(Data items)
--- --- ---

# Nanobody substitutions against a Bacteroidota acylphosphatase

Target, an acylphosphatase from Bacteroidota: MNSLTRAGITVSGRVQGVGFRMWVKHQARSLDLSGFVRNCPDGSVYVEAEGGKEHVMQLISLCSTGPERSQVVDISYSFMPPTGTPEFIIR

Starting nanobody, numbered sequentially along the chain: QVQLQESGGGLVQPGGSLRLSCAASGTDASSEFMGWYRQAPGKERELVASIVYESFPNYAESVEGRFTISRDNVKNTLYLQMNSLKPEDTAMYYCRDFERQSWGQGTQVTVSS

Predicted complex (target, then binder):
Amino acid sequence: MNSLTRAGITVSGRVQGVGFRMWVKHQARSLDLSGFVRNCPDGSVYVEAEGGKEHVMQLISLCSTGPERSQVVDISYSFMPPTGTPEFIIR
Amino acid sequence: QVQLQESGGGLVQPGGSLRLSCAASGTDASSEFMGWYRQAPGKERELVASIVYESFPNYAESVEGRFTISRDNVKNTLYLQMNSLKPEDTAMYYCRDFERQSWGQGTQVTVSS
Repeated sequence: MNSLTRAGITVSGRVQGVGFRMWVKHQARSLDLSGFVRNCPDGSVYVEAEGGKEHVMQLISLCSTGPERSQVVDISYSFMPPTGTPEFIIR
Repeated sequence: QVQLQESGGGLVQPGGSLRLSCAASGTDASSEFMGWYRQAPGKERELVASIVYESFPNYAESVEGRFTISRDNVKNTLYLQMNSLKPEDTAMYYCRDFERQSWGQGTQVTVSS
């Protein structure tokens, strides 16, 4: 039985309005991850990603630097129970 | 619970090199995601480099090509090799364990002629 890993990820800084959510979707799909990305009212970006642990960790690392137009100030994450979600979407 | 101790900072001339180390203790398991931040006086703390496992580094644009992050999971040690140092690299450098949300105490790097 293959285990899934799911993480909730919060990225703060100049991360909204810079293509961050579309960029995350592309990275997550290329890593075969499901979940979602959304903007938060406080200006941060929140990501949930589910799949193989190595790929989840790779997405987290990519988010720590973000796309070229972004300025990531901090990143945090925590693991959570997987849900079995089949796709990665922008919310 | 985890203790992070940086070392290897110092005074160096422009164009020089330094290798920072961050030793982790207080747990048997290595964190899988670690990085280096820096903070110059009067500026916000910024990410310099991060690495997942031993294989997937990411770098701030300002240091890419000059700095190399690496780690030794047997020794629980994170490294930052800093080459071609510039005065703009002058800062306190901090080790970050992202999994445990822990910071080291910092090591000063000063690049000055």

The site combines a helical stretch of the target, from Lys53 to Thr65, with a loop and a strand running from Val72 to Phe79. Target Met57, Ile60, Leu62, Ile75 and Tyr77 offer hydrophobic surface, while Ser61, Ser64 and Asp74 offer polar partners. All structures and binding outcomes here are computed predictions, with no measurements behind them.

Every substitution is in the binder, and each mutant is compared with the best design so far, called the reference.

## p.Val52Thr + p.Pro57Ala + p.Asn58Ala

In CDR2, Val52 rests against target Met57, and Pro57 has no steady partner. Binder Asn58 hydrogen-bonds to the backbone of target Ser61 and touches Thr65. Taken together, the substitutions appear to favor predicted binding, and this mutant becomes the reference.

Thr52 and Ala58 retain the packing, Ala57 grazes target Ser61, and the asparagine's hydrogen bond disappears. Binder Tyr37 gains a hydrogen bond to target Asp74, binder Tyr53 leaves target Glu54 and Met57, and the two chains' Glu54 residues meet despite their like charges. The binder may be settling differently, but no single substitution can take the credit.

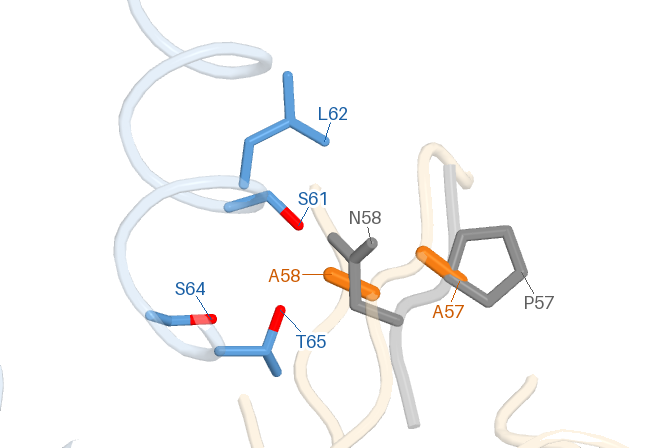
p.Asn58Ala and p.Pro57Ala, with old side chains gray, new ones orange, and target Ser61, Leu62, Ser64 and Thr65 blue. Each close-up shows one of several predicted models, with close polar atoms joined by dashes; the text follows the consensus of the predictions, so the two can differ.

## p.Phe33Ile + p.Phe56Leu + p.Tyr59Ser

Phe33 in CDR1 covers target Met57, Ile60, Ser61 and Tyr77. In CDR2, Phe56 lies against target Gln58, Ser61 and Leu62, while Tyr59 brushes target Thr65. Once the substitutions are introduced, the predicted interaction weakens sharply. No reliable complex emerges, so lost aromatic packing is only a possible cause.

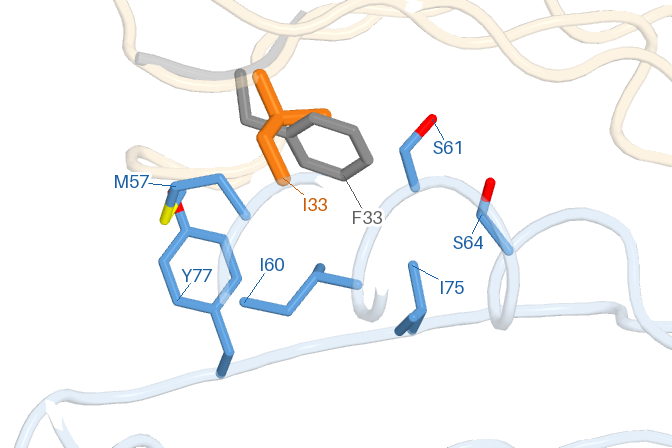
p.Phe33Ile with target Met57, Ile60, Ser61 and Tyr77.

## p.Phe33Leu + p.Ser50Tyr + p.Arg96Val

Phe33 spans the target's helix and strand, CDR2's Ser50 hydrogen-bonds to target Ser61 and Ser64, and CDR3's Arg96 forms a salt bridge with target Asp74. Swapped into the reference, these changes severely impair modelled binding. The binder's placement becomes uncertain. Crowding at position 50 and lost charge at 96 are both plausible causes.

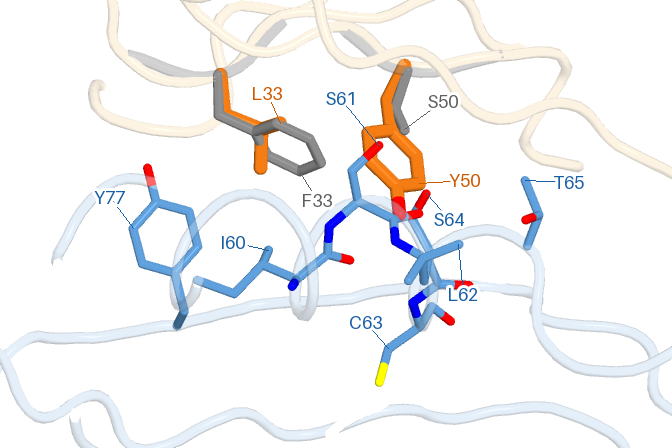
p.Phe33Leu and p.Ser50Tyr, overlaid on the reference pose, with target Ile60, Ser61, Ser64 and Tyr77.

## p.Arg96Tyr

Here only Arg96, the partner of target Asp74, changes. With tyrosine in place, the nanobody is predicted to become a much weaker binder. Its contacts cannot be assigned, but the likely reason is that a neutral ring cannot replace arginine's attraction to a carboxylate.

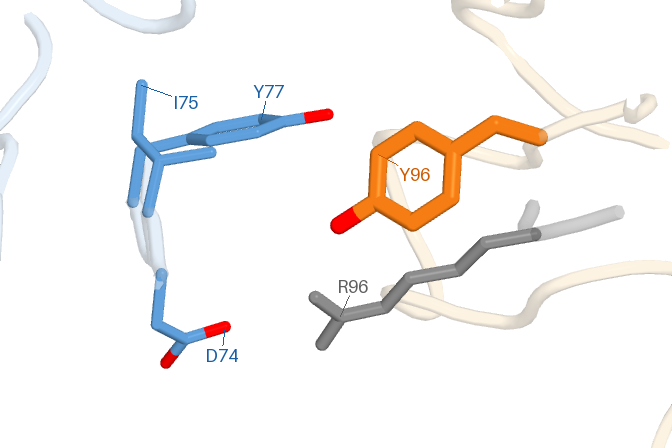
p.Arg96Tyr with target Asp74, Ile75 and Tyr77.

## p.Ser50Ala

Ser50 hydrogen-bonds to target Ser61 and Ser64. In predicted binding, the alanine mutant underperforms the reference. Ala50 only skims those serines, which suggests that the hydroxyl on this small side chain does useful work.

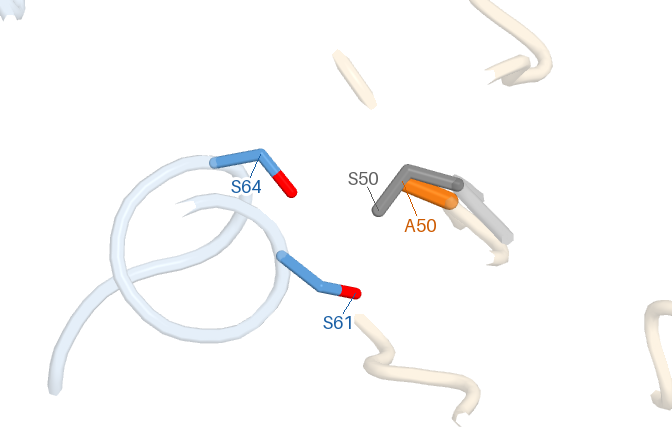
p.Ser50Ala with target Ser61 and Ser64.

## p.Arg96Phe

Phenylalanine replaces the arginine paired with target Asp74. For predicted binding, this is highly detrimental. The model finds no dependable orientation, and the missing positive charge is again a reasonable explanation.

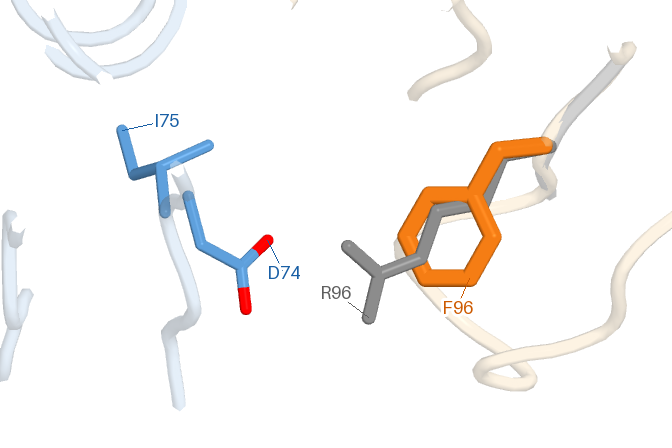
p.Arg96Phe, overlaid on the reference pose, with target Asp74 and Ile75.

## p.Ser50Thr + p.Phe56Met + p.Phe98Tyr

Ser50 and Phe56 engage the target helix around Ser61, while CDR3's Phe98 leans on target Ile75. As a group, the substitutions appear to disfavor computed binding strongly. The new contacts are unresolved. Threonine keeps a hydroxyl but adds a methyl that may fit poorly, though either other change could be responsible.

--- --- ---

Task: For the records above, how many lines contain the word "overlaid"? Reply with the number only.

Exercise output: 2